> **TASK GOAL**
Please return every line of the records below that contains the word "MYNIRFHPAAETEYLEAYQWYEERLEGLGQRFSHAVEKQISLISKKPEQYQLKKRDCRESKVEVFPYIIVFKMYPERNEILITAIFHTSRKPVKKFRK".

(Records from a data source)
════════
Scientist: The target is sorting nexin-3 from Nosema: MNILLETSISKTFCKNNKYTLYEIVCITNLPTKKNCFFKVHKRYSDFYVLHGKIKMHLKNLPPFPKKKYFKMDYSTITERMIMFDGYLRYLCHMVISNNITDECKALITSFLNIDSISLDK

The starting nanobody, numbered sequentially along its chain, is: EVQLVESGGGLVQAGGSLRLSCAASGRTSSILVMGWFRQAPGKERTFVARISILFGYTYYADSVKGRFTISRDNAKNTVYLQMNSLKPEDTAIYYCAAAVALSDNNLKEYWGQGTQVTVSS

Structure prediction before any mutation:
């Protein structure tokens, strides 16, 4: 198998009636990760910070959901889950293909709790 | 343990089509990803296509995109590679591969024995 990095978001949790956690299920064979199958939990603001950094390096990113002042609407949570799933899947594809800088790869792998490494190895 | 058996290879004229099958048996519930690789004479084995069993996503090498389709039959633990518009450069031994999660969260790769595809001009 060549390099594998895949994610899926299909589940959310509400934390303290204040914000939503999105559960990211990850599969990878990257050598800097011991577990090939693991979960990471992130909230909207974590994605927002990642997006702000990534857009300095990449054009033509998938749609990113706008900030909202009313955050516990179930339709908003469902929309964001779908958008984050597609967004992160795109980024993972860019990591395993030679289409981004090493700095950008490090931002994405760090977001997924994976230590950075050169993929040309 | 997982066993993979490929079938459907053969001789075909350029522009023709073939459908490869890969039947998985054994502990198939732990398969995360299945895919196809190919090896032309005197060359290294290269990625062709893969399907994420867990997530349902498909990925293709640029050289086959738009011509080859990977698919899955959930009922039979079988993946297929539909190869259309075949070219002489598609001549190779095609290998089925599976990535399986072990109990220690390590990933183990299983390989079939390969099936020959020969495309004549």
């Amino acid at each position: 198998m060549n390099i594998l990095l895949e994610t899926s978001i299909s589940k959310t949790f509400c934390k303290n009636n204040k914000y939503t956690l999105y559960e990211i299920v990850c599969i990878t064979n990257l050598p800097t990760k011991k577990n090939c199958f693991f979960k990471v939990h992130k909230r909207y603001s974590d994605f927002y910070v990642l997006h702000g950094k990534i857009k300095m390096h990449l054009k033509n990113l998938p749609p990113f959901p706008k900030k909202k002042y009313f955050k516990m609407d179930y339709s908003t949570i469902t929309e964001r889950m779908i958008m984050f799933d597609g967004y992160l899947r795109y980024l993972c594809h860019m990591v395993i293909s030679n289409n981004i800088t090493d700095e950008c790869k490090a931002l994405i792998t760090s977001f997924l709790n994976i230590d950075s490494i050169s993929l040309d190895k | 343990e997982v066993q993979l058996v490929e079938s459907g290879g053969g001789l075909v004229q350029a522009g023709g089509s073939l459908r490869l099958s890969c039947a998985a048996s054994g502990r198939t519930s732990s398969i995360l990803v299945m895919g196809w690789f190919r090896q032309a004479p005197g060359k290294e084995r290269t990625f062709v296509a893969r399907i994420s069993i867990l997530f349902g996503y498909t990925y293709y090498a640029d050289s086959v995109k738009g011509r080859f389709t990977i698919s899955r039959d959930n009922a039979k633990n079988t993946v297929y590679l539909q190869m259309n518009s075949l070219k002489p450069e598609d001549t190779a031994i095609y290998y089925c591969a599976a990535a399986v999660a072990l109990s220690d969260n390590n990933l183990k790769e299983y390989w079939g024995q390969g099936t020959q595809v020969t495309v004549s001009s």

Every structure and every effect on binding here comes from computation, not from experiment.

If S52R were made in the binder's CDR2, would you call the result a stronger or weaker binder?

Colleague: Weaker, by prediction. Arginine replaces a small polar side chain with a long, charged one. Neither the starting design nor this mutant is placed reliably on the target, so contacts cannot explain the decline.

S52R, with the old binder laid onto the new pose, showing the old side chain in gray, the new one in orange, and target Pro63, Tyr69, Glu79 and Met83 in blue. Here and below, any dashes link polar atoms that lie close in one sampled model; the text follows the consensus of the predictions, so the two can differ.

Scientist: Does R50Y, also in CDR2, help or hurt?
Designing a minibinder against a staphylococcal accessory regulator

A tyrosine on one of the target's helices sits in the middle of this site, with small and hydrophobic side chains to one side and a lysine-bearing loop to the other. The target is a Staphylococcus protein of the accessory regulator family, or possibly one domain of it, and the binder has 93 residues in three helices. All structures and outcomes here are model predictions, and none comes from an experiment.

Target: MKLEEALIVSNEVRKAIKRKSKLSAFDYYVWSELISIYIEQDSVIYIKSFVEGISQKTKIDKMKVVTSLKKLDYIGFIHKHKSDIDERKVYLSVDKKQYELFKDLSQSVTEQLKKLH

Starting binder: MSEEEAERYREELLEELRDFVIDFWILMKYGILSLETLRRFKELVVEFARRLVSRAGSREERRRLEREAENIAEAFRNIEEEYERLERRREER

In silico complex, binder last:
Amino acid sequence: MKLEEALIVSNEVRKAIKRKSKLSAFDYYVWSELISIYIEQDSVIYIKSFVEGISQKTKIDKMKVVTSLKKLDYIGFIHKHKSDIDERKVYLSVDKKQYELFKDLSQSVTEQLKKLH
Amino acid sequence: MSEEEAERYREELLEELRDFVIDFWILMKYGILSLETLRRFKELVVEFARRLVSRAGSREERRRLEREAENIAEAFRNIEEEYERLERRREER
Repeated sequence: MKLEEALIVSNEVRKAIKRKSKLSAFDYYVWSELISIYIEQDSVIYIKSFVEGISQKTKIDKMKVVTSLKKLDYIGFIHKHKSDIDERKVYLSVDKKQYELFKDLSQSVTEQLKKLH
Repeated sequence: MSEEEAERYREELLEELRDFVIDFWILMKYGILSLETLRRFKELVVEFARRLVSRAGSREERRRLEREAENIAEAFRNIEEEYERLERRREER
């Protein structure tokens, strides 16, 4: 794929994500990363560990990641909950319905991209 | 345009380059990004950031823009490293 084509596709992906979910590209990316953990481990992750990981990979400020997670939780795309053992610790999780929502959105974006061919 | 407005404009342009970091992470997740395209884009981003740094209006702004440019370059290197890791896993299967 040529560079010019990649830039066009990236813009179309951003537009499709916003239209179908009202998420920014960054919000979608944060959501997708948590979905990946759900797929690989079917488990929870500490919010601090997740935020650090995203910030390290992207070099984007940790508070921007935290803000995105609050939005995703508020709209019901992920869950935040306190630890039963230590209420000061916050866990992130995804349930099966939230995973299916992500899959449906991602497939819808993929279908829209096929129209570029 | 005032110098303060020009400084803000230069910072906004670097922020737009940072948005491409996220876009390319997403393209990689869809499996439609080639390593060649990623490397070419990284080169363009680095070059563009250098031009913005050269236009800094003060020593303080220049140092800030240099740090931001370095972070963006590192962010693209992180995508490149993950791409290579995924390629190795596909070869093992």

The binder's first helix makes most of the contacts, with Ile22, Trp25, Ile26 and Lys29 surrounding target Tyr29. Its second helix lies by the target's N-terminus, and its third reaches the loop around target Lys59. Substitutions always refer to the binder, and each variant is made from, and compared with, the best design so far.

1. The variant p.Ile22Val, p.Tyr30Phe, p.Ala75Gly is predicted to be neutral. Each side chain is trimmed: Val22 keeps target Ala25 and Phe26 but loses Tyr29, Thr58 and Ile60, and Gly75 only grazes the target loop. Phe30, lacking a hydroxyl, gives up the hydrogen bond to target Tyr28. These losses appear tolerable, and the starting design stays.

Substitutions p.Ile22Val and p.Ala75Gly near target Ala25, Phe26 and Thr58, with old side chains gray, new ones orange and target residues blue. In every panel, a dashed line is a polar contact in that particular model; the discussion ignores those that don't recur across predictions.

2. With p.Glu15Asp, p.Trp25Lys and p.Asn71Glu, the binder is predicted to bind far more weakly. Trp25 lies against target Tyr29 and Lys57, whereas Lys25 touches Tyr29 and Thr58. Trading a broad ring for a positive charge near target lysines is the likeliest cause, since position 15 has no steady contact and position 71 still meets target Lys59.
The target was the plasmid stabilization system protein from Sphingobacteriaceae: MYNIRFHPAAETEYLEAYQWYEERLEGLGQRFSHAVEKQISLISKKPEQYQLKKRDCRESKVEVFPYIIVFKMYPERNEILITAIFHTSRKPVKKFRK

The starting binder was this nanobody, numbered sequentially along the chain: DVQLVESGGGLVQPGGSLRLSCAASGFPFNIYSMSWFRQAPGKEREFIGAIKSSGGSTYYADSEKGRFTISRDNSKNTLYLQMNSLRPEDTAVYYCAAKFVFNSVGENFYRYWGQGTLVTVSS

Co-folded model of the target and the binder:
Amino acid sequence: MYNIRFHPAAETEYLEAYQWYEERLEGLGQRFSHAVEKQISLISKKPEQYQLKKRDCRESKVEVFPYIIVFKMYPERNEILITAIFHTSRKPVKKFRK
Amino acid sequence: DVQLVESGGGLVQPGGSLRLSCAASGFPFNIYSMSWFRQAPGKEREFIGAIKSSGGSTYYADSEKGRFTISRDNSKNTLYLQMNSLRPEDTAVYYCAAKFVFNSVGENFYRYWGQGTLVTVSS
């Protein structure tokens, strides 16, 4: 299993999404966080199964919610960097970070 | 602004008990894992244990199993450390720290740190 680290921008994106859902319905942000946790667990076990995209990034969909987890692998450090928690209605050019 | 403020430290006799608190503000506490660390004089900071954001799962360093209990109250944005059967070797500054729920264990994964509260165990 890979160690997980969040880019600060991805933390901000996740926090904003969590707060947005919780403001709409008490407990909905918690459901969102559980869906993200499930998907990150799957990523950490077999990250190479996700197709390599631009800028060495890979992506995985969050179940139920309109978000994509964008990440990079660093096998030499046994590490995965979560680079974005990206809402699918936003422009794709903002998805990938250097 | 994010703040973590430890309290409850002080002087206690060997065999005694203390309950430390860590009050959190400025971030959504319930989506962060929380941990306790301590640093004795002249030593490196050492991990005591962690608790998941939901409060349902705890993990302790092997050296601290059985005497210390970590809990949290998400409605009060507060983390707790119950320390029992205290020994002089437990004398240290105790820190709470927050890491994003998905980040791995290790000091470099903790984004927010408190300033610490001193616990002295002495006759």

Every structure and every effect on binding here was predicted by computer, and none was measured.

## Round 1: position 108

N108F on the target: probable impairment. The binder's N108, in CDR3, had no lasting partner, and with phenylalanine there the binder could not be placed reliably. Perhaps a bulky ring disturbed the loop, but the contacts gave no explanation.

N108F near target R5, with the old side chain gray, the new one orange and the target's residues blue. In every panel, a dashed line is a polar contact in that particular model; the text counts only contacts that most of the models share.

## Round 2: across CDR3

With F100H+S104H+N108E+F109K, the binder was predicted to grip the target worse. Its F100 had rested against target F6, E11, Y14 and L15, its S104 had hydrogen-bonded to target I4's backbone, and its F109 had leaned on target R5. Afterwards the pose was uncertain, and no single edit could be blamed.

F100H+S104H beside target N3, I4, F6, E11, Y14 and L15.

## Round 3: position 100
════════
> **ANSWER TO THIS TASK**
The target was the plasmid stabilization system protein from Sphingobacteriaceae: MYNIRFHPAAETEYLEAYQWYEERLEGLGQRFSHAVEKQISLISKKPEQYQLKKRDCRESKVEVFPYIIVFKMYPERNEILITAIFHTSRKPVKKFRK
Amino acid sequence: MYNIRFHPAAETEYLEAYQWYEERLEGLGQRFSHAVEKQISLISKKPEQYQLKKRDCRESKVEVFPYIIVFKMYPERNEILITAIFHTSRKPVKKFRK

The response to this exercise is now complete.